The next day (21 sept.) I packed up in the morning and took my time. A herd of 15-20 caribou visited my campsite as I drank my coffee in cold early morning sun. They were lead by a very large bodied bull. Taking my time, I took down camp and headed back down creek with my head on a swivel. With the current helping my canoe along the shallow spots, I spent more time looking for a bear. I saw nothing. Once at the small river, I plugged another six gallon fuel tank into the fuel hose as I only had about a gallon left in the other. I then continued down the small river working my way down the little chutes of shallow water intermingled with deeper pools. I finally made it to the the Big Susitna River without seeing a single bear.

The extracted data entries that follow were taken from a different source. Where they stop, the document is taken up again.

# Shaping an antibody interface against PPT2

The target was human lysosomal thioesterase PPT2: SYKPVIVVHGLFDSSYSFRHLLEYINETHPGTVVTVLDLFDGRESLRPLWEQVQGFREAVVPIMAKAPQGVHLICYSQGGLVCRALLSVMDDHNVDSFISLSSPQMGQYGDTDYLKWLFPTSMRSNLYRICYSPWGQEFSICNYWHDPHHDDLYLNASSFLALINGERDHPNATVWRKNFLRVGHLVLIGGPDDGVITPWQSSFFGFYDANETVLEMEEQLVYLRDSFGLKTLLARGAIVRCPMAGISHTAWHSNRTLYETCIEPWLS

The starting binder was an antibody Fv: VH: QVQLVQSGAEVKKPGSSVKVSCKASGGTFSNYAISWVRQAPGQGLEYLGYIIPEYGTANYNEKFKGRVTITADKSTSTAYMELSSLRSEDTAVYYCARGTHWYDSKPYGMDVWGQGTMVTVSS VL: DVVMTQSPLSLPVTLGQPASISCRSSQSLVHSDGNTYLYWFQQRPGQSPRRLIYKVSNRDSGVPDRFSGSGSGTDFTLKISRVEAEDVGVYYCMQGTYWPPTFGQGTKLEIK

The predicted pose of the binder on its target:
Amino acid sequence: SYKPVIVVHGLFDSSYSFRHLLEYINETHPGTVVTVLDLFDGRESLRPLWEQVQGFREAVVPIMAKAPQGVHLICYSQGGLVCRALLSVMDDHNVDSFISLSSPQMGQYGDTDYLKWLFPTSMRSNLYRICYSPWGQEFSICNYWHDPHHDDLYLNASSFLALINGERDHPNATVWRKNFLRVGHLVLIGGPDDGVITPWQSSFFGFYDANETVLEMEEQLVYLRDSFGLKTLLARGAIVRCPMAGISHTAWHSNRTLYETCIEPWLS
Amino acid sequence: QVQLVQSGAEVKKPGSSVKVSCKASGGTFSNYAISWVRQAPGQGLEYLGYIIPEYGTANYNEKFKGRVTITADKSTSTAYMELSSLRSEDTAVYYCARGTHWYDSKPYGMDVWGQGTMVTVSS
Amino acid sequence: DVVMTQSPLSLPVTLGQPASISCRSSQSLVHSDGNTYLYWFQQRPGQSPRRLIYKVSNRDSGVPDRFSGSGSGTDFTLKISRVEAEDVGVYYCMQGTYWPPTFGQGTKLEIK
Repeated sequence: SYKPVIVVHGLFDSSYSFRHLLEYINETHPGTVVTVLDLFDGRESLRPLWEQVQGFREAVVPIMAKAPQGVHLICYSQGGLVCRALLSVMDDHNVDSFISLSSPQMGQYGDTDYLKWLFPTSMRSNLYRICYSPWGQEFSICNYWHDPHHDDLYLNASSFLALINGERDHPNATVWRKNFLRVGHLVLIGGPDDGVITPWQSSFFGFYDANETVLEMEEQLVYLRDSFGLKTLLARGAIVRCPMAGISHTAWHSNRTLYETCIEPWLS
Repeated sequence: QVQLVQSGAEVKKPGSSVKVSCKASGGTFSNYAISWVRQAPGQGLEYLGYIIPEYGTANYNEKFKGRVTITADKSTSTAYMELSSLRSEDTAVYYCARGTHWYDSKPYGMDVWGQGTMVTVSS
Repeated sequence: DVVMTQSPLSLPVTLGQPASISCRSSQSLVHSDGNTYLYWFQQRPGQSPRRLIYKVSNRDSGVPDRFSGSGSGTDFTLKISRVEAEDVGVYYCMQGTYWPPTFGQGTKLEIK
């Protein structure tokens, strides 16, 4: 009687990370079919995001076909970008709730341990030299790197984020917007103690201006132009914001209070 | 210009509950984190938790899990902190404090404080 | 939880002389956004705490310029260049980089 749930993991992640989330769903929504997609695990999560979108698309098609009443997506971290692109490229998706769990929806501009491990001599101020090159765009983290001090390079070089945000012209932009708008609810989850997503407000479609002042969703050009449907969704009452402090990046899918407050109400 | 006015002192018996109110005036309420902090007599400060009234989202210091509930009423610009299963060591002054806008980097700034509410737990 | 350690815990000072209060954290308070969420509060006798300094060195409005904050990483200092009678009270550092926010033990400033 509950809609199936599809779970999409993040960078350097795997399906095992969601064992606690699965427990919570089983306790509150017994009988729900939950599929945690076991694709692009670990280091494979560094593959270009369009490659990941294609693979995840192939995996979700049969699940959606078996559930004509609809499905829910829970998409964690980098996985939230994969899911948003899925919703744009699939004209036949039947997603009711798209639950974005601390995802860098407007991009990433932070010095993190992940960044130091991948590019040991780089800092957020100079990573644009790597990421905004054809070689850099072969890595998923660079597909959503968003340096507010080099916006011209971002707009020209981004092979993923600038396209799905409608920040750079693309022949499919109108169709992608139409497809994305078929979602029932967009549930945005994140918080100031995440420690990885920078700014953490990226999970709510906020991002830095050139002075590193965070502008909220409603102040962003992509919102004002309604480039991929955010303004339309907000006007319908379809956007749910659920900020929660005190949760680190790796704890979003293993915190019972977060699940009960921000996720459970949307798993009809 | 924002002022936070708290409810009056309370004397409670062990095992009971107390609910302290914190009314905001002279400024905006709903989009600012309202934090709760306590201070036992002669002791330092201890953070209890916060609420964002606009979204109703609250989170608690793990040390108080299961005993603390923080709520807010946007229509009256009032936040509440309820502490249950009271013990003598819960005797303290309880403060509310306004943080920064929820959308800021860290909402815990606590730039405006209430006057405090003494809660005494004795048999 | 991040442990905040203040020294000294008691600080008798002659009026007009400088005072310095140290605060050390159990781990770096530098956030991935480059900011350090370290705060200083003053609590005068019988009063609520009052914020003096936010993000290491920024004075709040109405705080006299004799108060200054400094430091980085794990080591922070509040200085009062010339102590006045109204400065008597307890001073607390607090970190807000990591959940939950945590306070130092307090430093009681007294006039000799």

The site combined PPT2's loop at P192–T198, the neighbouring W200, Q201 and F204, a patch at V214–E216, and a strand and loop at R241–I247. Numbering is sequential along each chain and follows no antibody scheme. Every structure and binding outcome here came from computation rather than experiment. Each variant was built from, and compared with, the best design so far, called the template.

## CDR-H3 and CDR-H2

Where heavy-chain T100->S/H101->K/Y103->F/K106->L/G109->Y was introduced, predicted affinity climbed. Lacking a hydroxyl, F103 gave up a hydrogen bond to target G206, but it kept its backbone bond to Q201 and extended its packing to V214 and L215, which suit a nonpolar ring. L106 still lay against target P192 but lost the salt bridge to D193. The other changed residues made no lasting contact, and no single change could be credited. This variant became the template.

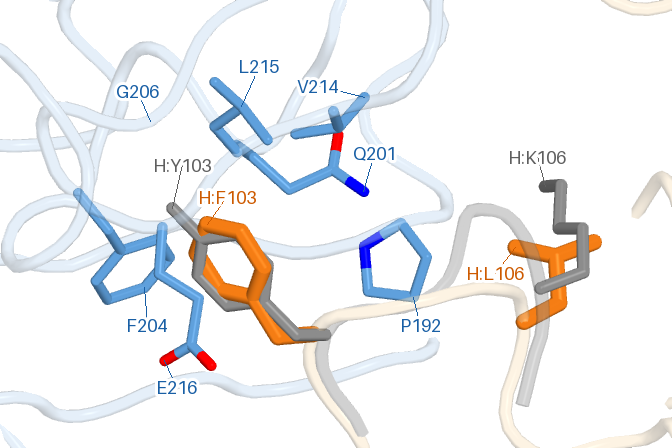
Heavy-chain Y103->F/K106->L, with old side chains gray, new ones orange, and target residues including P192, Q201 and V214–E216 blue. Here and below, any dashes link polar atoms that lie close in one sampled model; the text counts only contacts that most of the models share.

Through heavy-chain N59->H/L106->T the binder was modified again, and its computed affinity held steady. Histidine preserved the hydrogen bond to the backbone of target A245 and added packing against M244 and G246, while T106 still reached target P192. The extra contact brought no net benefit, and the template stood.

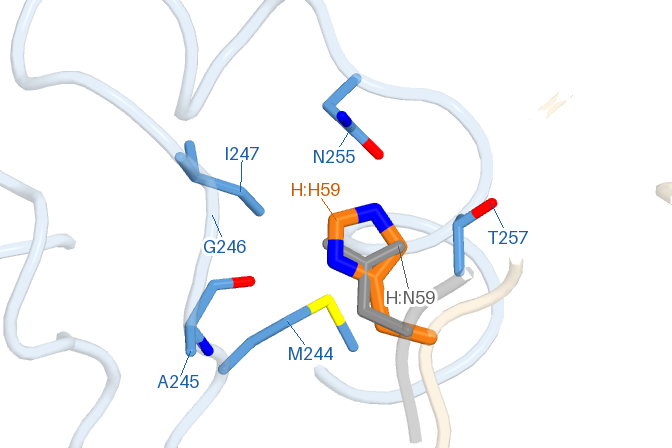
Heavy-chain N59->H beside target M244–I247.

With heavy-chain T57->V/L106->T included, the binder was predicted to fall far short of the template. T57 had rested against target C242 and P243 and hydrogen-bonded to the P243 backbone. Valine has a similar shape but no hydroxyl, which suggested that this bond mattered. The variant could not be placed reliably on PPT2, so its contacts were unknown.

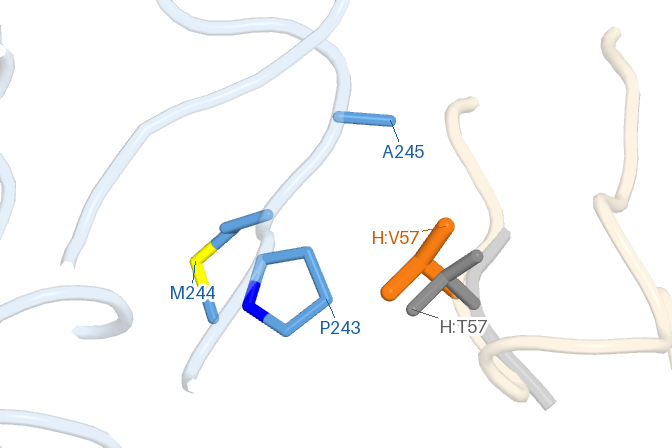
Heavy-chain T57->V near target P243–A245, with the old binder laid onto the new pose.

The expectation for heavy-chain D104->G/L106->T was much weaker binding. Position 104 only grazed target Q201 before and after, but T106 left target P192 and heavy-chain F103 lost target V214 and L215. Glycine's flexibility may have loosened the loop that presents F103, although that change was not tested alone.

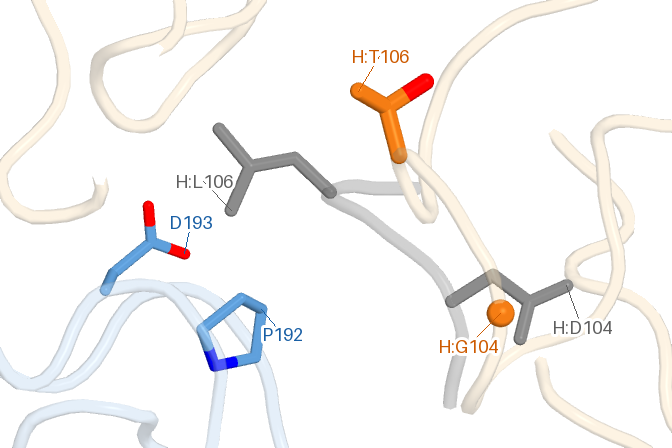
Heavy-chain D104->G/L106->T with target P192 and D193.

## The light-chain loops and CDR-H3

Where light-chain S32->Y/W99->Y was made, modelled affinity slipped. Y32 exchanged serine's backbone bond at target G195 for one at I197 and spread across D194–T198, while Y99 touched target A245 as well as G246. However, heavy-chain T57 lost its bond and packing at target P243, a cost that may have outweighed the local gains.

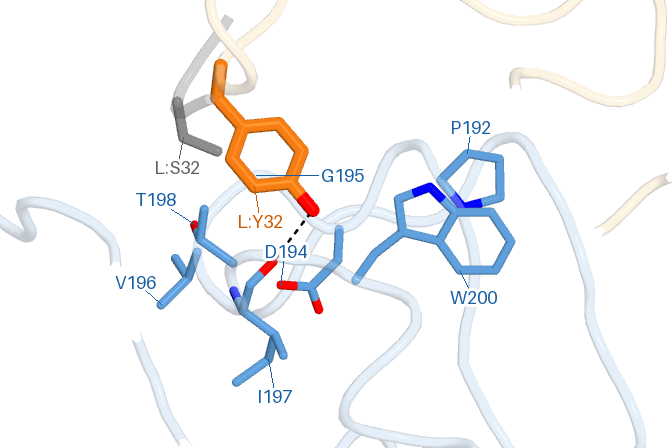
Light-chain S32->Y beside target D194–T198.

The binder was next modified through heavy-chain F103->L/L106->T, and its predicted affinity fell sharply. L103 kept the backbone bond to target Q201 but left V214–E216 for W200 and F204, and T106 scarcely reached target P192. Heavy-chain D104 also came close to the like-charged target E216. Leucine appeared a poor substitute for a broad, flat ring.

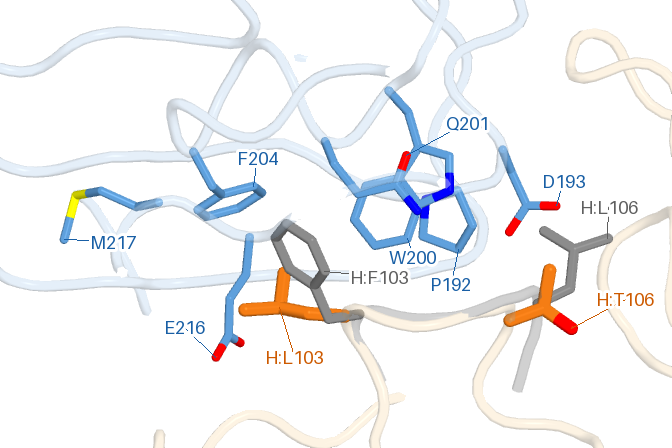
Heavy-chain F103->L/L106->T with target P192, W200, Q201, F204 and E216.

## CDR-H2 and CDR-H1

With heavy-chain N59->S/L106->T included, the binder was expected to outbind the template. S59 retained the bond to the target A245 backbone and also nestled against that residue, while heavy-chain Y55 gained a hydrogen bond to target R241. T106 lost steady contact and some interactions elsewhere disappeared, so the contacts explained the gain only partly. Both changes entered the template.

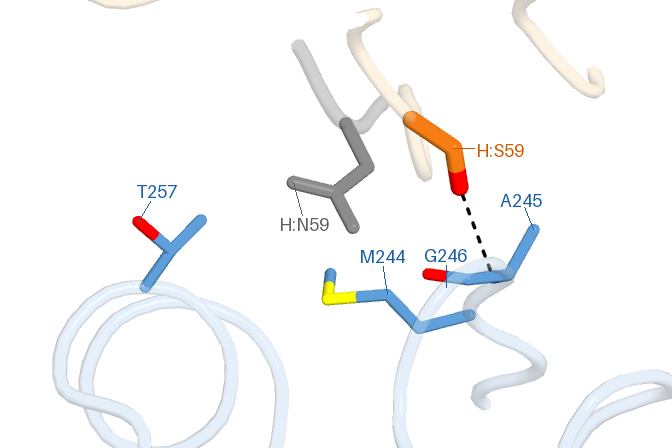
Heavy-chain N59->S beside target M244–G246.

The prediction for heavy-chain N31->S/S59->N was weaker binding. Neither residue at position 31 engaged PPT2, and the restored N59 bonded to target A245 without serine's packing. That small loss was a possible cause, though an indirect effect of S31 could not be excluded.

It was now 4 pm and I realized that I had to head back. Somewhere at the halfway point, I saw more nomadic ghosts (caribou). I stopped and sung some songs for the large bulls. They stayed put in amusement, probably never hearing Bob Seger before. One caribou shook his head n big anlters in disbelief. Four hours of boating as fast I could back up river trying to race the setting sun, I finally made it to the big lakes at night. The first of the three lakes seemed calm so I decided to go for it because I didn't want to deal with possible large waves again. I then turned on my head lamp, my GPS and worked my way back across the series of large lakes at full throttle noticing that the wind wasn't bad. Running in the chilly cold night accross big lakes is not on my list of fun things to do. It was very cold and very eerie. I did hit a shallow spot as I got off course a bit in the pitch black, almost lost my footing. My temp gauge read 27 degrees, that would have been a cold dip in the middle of the night. Sometime around 10 pm. I parked the boat and went to bed. It was one long boat ride with a gun. No moose meat this year, but I don't regret trying with what I had to work with.